Each line below that holds the word "both" counts toward the answer; reply with the total number only.

─── Data excerpts

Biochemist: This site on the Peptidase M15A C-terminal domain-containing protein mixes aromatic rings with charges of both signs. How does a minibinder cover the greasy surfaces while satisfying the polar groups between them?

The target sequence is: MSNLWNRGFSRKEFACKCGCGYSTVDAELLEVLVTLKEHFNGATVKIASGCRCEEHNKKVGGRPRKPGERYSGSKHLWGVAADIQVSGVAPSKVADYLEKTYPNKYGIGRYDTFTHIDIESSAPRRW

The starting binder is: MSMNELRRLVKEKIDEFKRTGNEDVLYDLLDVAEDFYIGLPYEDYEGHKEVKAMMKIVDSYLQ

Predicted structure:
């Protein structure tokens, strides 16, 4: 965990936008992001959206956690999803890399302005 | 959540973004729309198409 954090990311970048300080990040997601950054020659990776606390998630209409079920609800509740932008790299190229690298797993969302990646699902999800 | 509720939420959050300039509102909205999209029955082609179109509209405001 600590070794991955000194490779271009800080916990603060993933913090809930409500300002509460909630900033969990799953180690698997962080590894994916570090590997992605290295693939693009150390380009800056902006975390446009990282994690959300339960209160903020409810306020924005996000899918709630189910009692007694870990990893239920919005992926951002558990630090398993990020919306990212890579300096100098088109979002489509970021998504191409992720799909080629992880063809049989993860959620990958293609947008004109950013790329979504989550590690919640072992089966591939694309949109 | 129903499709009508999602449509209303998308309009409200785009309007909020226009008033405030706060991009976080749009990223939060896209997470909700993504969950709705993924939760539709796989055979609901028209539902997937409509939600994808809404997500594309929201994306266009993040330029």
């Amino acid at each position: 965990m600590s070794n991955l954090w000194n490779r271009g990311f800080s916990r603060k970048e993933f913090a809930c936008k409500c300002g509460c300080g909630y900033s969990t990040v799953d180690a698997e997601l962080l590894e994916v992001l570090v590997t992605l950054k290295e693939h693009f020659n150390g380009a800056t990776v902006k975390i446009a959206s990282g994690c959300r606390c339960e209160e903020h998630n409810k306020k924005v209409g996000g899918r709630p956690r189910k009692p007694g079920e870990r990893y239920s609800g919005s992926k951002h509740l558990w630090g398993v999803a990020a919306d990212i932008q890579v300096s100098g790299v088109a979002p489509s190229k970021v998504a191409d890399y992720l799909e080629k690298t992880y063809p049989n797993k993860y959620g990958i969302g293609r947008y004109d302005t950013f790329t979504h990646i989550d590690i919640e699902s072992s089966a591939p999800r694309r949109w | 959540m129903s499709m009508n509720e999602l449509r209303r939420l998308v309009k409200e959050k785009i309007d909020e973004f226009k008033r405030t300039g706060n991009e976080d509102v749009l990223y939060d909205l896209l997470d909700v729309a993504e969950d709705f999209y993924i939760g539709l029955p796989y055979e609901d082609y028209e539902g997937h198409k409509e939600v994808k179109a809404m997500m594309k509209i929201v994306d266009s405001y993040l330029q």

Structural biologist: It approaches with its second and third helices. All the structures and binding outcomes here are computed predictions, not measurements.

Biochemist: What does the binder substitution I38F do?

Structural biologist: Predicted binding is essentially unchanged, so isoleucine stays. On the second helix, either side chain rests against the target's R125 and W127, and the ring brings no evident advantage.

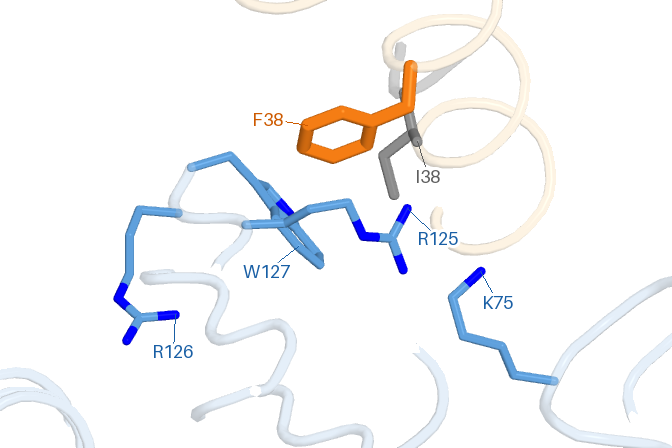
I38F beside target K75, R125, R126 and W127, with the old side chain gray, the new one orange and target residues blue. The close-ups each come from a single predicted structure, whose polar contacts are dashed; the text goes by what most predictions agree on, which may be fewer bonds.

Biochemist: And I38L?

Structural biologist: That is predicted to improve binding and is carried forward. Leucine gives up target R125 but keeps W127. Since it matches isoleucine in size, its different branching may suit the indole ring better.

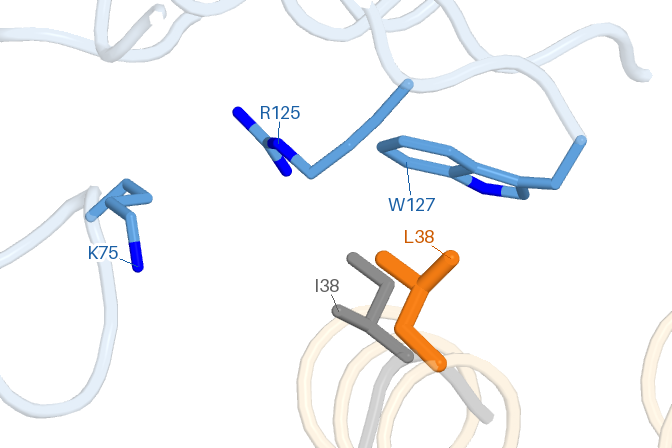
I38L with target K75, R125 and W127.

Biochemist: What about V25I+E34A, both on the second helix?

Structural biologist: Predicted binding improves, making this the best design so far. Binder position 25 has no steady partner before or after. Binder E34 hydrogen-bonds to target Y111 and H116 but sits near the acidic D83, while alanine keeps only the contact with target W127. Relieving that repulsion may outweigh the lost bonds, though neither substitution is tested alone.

──────

Exercise response:
2